I have a csv file in which the first line reads something like the following:
Pyscip_V1.11 Ref: #001=XYZ_0[1234] #50=M3_0[112] #51=M3_1[154] #52=M3_2[254]...
and so on. What I'd like to do is create filtered value such that the first column is
Ref
and it takes all the values after the # sign like 001,50,51,52... The second column name is ID and it takes the value after = like XYZ_0,M3_0,M3_1,M3_2,M3_3... And finally make a third column which takes all the values present in the square brackets like 1234,112,154,254,...
header_pattern = r'Pyscip_V(\d+\.\d+) Ref:'
version_match = re.search(header_pattern, first_line.iloc[0, 0])

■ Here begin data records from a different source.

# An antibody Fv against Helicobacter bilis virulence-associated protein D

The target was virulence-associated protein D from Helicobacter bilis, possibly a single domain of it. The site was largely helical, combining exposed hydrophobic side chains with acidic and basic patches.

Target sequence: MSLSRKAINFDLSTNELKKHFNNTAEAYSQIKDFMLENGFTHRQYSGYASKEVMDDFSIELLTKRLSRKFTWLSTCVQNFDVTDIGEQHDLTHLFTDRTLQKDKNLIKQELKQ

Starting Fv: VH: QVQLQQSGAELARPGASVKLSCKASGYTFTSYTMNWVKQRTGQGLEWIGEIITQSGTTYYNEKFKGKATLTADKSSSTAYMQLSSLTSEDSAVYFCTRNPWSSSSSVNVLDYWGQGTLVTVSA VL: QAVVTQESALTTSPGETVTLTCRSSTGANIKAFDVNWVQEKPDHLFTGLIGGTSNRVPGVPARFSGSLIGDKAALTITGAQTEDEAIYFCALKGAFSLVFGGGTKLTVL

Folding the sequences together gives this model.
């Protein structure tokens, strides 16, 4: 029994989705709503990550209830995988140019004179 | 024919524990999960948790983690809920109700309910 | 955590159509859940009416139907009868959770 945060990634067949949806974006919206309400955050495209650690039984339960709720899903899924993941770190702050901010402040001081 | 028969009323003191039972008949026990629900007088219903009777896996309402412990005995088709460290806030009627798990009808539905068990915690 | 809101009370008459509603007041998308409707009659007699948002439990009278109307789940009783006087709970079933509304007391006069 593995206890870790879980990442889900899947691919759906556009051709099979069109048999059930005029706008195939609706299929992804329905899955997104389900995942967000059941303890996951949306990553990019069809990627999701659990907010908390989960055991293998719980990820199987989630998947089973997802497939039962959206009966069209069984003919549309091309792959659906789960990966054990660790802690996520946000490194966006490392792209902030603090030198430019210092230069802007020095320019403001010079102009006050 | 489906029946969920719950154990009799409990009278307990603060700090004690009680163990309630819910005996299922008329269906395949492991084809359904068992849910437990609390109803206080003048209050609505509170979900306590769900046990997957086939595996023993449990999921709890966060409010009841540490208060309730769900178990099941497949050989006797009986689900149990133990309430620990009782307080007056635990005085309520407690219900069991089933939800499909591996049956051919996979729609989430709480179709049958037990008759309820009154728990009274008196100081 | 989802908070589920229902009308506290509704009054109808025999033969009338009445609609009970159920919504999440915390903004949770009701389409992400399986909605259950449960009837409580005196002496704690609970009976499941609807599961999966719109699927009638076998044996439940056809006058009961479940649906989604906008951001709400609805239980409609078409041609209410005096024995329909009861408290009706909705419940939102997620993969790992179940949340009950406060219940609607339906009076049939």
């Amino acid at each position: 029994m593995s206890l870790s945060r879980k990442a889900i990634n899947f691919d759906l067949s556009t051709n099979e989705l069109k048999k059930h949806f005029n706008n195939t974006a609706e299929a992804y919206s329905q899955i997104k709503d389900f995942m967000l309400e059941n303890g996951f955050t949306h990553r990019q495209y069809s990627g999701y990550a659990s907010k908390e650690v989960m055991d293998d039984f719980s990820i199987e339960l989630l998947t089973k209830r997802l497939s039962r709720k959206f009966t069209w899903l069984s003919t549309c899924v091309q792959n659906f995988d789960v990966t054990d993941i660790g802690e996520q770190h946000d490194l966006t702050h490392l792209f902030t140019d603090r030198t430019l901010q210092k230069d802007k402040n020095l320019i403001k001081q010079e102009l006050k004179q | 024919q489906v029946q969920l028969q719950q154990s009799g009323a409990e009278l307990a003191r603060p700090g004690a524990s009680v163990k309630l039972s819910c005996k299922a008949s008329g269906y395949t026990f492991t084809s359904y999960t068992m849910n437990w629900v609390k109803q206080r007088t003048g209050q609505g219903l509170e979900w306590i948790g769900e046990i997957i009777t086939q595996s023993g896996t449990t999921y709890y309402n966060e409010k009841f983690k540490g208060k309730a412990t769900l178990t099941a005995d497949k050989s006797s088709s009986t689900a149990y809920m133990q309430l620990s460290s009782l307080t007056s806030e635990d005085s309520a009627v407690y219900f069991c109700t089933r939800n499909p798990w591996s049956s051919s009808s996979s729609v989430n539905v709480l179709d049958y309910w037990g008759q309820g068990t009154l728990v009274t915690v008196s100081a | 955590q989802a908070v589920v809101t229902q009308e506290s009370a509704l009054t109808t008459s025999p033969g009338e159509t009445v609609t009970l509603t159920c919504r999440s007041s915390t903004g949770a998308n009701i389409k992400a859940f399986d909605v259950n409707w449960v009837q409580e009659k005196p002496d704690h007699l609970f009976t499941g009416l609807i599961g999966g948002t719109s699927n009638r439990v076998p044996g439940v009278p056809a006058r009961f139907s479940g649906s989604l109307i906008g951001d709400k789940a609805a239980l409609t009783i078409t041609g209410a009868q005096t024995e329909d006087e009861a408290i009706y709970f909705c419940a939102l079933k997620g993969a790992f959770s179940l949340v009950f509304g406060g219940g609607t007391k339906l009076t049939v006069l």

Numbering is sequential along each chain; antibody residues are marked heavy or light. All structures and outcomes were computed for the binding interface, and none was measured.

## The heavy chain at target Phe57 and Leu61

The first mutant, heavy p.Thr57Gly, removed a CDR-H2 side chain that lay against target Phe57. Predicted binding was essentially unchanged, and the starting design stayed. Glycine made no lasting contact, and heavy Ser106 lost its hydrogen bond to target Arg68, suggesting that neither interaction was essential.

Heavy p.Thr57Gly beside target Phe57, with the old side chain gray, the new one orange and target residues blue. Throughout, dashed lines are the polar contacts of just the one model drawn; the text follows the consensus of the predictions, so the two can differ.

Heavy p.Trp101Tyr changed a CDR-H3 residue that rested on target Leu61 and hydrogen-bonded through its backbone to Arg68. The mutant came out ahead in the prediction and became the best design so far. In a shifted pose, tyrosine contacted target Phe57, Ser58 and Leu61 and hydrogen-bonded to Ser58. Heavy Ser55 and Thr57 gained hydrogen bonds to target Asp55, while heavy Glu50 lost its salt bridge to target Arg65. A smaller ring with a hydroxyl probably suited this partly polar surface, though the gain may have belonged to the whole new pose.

version_number = version_match.group(1) if version_match else ''
matches = re.findall(r'#(\d+)=(\w+_\d)\[([\d]+)\]', first_line.iloc[0, 0])
parsed_df = []
for match in matches:
row_dict = {
'Ref': match[0] if match[0] else '',
'ID': match[1] if match[1] else '',
'Ser_No': match[2] if match[2] else ''
}
parsed_df.append(row_dict)
new_df = pd.DataFrame(parsed_df)
However, I only get enpty dataframe. What seems to be the problem here?
Edit: the data from 3rd row looks like the following:
ID Date XYZ_0 M3_0 M3_1 M3_2
1 22.12.2023 12.6 0.5 1.2 2.3
The expected outcome is
Ref ID Num
001 XYZ_0 1234
50 M3_0 112
51 M3_1 154
I would open the csv file, extract the first line and process it, only after read the rest of the CSV with pandas.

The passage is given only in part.